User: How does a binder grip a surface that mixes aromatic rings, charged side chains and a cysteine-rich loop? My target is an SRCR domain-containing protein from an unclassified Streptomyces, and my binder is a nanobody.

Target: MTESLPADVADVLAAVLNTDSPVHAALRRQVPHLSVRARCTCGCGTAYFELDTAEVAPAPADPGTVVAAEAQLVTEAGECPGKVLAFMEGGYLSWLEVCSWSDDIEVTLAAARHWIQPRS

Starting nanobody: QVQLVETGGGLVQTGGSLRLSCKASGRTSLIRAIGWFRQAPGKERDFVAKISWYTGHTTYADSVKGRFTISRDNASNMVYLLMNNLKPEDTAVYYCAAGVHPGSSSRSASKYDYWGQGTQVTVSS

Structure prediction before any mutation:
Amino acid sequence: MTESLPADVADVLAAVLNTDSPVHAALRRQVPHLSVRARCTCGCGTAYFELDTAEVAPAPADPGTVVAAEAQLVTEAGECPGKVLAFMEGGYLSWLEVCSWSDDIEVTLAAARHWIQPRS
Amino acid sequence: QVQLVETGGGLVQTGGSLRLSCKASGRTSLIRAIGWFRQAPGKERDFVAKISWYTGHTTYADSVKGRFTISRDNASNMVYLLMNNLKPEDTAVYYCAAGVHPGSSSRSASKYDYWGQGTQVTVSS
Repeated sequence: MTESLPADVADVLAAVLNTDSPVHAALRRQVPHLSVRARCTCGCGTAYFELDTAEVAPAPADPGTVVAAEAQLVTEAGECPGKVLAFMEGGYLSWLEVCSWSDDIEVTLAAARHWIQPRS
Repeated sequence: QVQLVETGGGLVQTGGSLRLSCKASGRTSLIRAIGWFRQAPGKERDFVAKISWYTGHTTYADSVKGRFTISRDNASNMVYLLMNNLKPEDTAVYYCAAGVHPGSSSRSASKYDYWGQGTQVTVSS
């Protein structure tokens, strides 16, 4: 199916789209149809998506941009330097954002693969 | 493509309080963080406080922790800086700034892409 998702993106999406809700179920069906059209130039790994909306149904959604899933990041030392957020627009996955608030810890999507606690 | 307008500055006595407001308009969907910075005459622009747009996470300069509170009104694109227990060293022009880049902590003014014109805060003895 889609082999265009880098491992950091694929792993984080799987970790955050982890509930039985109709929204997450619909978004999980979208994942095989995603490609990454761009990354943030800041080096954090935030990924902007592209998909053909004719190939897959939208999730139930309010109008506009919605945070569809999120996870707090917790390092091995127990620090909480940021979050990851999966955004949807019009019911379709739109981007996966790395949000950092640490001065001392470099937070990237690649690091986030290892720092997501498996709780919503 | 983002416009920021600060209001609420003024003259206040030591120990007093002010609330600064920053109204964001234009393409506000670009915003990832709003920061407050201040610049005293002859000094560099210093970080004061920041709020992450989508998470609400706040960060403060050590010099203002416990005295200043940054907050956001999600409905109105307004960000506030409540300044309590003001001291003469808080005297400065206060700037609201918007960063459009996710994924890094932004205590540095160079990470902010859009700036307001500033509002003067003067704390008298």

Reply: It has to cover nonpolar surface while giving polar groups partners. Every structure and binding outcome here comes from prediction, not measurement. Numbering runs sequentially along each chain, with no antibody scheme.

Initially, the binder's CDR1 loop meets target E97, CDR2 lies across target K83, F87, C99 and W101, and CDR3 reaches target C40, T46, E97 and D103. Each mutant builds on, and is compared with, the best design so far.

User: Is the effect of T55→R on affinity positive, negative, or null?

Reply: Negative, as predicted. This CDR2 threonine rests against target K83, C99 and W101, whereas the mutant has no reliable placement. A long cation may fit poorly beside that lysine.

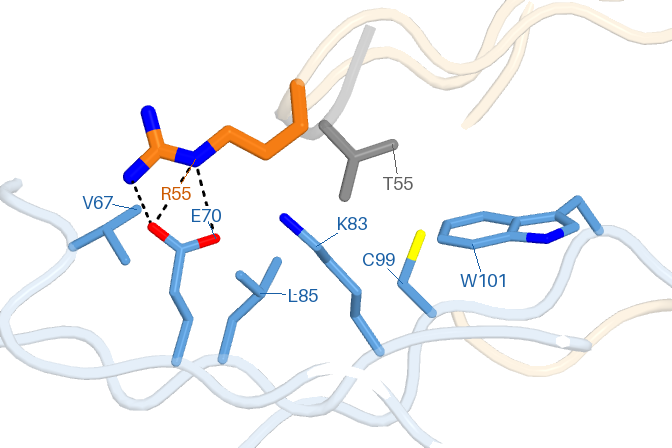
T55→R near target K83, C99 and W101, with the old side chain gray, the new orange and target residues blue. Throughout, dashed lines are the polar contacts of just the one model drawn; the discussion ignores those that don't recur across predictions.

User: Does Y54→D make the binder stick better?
---
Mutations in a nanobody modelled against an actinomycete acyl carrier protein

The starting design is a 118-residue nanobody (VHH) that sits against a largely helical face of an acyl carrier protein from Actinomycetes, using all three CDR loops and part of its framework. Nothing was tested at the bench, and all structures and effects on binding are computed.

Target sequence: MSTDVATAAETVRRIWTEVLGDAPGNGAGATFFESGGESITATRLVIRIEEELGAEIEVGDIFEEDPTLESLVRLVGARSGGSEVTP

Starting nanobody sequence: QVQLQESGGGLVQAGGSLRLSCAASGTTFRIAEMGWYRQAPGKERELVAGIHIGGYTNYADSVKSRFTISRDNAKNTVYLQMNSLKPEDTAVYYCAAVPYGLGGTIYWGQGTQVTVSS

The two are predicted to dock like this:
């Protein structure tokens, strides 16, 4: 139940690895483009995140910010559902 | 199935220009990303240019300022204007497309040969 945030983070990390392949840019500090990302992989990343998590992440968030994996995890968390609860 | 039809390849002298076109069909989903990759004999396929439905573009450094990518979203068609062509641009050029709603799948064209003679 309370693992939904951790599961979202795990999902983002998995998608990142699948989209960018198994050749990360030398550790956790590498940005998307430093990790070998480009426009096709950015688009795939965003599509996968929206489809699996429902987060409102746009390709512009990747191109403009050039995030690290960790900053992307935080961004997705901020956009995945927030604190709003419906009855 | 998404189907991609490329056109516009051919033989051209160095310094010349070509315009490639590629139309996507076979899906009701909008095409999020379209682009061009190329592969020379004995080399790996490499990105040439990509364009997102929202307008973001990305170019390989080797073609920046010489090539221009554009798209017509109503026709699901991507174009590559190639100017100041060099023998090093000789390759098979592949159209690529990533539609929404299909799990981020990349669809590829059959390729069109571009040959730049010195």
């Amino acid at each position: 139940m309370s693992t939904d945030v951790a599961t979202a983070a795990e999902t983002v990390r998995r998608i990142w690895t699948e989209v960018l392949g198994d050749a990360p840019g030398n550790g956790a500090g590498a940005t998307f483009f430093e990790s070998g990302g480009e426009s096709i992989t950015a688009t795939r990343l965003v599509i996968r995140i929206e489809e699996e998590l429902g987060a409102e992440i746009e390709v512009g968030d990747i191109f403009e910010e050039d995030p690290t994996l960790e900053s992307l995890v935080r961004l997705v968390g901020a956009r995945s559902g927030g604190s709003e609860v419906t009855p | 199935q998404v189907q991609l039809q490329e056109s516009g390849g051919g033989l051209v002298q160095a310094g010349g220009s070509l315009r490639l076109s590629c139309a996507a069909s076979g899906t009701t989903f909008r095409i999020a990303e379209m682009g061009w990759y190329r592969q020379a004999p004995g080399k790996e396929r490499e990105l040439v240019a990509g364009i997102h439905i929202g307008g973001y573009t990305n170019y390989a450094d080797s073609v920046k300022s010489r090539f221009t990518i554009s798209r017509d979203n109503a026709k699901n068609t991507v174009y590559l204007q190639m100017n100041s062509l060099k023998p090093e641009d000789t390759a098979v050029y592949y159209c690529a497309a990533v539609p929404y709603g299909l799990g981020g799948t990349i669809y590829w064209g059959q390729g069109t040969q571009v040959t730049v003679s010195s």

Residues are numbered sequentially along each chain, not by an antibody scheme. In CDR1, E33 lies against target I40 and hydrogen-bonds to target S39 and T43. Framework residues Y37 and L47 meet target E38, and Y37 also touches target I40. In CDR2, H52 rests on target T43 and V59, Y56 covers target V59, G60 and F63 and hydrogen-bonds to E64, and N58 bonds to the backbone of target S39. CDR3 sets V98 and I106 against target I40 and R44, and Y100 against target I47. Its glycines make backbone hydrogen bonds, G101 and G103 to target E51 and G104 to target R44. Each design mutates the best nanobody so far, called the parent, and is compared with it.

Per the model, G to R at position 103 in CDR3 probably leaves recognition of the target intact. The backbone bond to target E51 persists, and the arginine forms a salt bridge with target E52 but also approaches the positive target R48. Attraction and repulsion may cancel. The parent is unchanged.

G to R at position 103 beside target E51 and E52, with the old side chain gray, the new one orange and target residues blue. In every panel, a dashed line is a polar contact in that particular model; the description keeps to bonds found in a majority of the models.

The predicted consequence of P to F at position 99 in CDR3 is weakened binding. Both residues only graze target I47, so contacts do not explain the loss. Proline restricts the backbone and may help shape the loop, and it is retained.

#### [Problem to work on]
Lines containing the word "positive" are to be pulled from the records and copied.

#### [Result]
User: Is the effect of T55→R on affinity positive, negative, or null?
Per the model, G to R at position 103 in CDR3 probably leaves recognition of the target intact. The backbone bond to target E51 persists, and the arginine forms a salt bridge with target E52 but also approaches the positive target R48. Attraction and repulsion may cancel. The parent is unchanged.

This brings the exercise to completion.